I want to ask about the GSD1a program. First of all, we now have five rare disease programs in the pipeline. Does that indicate a growing emphasis on this area compared to others? Secondly, there is a competitor conducting a trial in gene therapy for this specific disease. Can you discuss the advantages and disadvantages of this approach compared to the mRNA method? And based on the recent data we obtained, what improvements do you foresee?

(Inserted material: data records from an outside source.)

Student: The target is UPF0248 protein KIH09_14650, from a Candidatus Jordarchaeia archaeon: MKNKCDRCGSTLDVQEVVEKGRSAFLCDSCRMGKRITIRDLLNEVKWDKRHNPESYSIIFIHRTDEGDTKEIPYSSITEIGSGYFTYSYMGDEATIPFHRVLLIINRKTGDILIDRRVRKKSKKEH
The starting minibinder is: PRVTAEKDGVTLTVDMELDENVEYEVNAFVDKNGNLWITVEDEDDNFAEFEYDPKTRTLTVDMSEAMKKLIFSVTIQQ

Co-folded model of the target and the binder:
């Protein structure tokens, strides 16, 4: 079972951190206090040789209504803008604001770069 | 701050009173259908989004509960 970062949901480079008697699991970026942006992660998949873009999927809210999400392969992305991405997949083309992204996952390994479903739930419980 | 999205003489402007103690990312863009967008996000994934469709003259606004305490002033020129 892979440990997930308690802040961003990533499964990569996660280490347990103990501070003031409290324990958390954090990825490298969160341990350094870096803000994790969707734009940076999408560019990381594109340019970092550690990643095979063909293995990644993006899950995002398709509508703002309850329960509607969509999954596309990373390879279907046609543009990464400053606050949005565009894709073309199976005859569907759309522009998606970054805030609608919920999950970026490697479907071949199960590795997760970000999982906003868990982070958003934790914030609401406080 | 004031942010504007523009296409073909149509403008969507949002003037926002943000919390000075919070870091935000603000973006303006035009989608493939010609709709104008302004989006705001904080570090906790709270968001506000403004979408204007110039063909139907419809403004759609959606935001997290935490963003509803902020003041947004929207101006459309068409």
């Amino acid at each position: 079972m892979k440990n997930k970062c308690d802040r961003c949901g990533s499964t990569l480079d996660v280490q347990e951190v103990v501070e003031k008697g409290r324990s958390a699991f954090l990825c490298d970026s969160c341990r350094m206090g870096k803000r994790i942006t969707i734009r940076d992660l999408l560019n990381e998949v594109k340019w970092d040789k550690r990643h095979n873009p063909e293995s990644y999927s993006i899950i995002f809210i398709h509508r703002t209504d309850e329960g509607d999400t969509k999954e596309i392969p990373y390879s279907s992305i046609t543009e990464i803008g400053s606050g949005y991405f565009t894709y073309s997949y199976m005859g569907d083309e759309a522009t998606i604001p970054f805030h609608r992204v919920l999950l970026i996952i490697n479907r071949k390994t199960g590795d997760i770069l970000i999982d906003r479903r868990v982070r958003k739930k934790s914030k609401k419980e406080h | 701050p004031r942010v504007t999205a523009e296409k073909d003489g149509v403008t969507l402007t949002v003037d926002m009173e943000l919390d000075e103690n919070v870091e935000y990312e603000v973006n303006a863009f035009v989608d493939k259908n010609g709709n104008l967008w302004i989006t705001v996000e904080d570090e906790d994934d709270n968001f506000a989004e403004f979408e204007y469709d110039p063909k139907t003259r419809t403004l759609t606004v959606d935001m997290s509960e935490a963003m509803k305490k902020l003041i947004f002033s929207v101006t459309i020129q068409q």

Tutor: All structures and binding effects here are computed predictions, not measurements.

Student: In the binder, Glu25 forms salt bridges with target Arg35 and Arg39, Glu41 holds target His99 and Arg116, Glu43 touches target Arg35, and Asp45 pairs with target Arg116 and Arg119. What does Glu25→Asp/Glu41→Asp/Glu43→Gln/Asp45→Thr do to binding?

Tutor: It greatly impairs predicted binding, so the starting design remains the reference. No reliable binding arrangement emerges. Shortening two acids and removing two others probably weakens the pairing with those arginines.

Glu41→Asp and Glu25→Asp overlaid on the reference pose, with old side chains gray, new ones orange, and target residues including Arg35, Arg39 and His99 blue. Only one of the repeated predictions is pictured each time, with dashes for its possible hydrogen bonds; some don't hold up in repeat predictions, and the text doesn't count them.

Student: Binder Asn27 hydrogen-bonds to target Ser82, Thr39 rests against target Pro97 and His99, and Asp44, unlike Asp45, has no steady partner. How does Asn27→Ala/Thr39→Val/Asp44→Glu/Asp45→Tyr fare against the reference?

This is Stéphane; I am going to take your first question, and Stephen will talk about gene therapy. So as we indicated since early 2018, rare disease is an important point of focus for the company, obviously because of the unmet medical need, because of a quick path to approval, and also because what we believe is a lower biology risk against some of the things we're trying to do. So as you know, as we build the pipeline of the company, as I said in my introductory remarks, we focus very much on managing risk. And so the way we think about our pipeline now in development is, we have some very interesting vaccines in infectious disease that got a big unmet medical need that I think we have an opportunity to be able to help a lot of people. With five other programs now we think we have a nice portfolio of IO and what we were looking for is great execution in the clinic to see what we can do for patients with those programs. Given the more straightforward biology of rare disease where clearly missing instructions for the DNA, and as you have seen in a lot of publication work that we have done, there's very exciting preclinical model data. We really want to focus on rare diseases and this is consistent with the strategy we are outlining now and 1.5 years ago. And also what you saw at the ASGCT a few weeks ago, there's a lot of work going on there. This is a very important area for the company.

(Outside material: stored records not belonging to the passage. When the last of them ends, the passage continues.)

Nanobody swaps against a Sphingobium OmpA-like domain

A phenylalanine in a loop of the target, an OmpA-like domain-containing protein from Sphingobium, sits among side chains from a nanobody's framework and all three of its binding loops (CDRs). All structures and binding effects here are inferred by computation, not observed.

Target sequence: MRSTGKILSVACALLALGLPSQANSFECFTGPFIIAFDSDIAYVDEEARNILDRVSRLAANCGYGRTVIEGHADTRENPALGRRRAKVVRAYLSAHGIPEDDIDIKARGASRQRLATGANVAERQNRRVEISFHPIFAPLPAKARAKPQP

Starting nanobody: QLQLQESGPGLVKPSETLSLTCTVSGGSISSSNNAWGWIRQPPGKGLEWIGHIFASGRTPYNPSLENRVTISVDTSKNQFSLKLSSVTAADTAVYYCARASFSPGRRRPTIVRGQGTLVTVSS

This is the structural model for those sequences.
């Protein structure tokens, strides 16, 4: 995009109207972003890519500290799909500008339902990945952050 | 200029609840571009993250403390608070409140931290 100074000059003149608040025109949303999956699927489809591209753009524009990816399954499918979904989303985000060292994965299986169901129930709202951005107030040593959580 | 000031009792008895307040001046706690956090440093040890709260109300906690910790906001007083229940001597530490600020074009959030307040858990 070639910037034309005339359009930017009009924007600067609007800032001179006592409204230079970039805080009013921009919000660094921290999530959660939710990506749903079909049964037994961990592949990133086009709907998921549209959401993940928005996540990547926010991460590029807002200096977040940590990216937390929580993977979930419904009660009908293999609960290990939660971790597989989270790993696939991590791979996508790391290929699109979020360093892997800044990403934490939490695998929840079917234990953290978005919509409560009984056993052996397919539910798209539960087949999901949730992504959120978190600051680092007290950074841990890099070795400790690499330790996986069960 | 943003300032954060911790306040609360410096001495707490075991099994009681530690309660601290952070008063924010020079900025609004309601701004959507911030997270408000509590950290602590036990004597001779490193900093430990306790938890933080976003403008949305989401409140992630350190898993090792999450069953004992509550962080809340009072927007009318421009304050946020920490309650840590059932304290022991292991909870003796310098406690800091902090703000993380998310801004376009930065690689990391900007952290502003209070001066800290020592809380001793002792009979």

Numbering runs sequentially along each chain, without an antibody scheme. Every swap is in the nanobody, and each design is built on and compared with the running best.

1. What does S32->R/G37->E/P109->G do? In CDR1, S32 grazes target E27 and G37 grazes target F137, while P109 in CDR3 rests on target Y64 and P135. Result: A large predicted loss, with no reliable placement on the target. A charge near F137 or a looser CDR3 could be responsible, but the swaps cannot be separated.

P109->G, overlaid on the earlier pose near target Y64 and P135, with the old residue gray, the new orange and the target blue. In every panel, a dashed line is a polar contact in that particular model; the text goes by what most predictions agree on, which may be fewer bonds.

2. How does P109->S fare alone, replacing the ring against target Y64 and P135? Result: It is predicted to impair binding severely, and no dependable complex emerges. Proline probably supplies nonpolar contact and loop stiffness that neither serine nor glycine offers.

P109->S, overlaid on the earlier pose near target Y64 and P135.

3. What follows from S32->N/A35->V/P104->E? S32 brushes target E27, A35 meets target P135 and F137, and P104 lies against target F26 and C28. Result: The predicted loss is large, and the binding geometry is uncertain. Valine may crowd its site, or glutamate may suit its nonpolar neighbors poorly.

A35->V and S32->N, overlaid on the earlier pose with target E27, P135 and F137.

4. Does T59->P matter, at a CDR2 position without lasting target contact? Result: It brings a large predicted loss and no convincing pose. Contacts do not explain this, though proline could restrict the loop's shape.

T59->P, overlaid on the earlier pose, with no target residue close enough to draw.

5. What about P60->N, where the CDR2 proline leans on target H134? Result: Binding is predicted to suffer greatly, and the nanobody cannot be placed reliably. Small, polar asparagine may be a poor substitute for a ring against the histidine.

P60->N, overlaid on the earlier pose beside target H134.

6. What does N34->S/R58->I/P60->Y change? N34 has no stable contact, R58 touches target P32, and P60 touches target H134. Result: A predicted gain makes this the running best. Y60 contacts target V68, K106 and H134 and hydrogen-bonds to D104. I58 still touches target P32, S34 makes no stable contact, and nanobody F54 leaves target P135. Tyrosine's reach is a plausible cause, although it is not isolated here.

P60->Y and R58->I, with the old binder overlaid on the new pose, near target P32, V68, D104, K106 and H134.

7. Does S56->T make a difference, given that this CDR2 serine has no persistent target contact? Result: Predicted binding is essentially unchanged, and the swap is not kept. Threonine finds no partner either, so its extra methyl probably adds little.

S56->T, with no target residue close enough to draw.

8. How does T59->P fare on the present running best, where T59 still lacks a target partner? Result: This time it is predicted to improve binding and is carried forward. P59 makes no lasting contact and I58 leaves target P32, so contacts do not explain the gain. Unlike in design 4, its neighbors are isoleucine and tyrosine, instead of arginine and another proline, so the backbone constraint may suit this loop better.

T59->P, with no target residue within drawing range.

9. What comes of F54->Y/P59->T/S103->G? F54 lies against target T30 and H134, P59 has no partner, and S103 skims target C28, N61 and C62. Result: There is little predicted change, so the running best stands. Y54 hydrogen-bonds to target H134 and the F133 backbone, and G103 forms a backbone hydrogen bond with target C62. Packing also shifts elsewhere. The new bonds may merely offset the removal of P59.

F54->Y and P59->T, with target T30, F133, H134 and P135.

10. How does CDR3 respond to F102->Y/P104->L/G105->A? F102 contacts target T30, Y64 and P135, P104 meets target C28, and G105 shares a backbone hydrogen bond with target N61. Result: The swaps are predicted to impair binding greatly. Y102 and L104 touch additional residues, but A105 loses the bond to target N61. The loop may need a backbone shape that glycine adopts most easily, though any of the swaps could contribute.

Yes, and on GSD1a, and gene therapy specifically – or generally, we – starting with mRNA, our focus is on dose-dependent pharmacology. I think the defining feature of our platform is our ability to have predictable dose-dependent pharmacology. You give a dose today, you get a response. You give it next week, you get the same response. If you need a more response tomorrow, I give twice the dose; you should expect to get twice the response, and that's what we mean by sort of dose-dependent pharmacology that functions like a traditional drug. We focus a lot of our rare disease efforts in metabolic diseases where you would expect the needs of the patient based on metabolism to change over time. Sometimes in a week, sometimes over years as they age; and in particular, as they're growing, they can be highly dynamic. We focus on looking at diseases like GSD1a, mRNA is another example of this, where we are expecting to need to titrate to the dose response that's desirable to manage that disease. Now there are, as you mentioned, a gene therapy approach going after GSD1a as we speak, and we really don't view those as necessarily competitive. In fact, we think these are different tools that physicians will use hopefully in combination for different purposes to help patients manage this disease. We can easily imagine a world where sort of analogous to insulin, there are sort of basal long-acting forms, but you're still managing the disease day in and day out by testing blood glucose for weeks in, week out by controlling for it. That would give, frankly, the physician we hope that – personally, I would hope that they're successful and we're successful because more tools for clinicians as they are treating patients will be a great thing. So we don't necessarily view it as competitive; we view it as adjunctive, and we are focusing on different areas of pharmacology.

Well, thank you very much for joining us today and for your questions. We look forward to talking and to seeing many of you in the coming weeks, including at the ASCO around the PCV posters. Have a great day.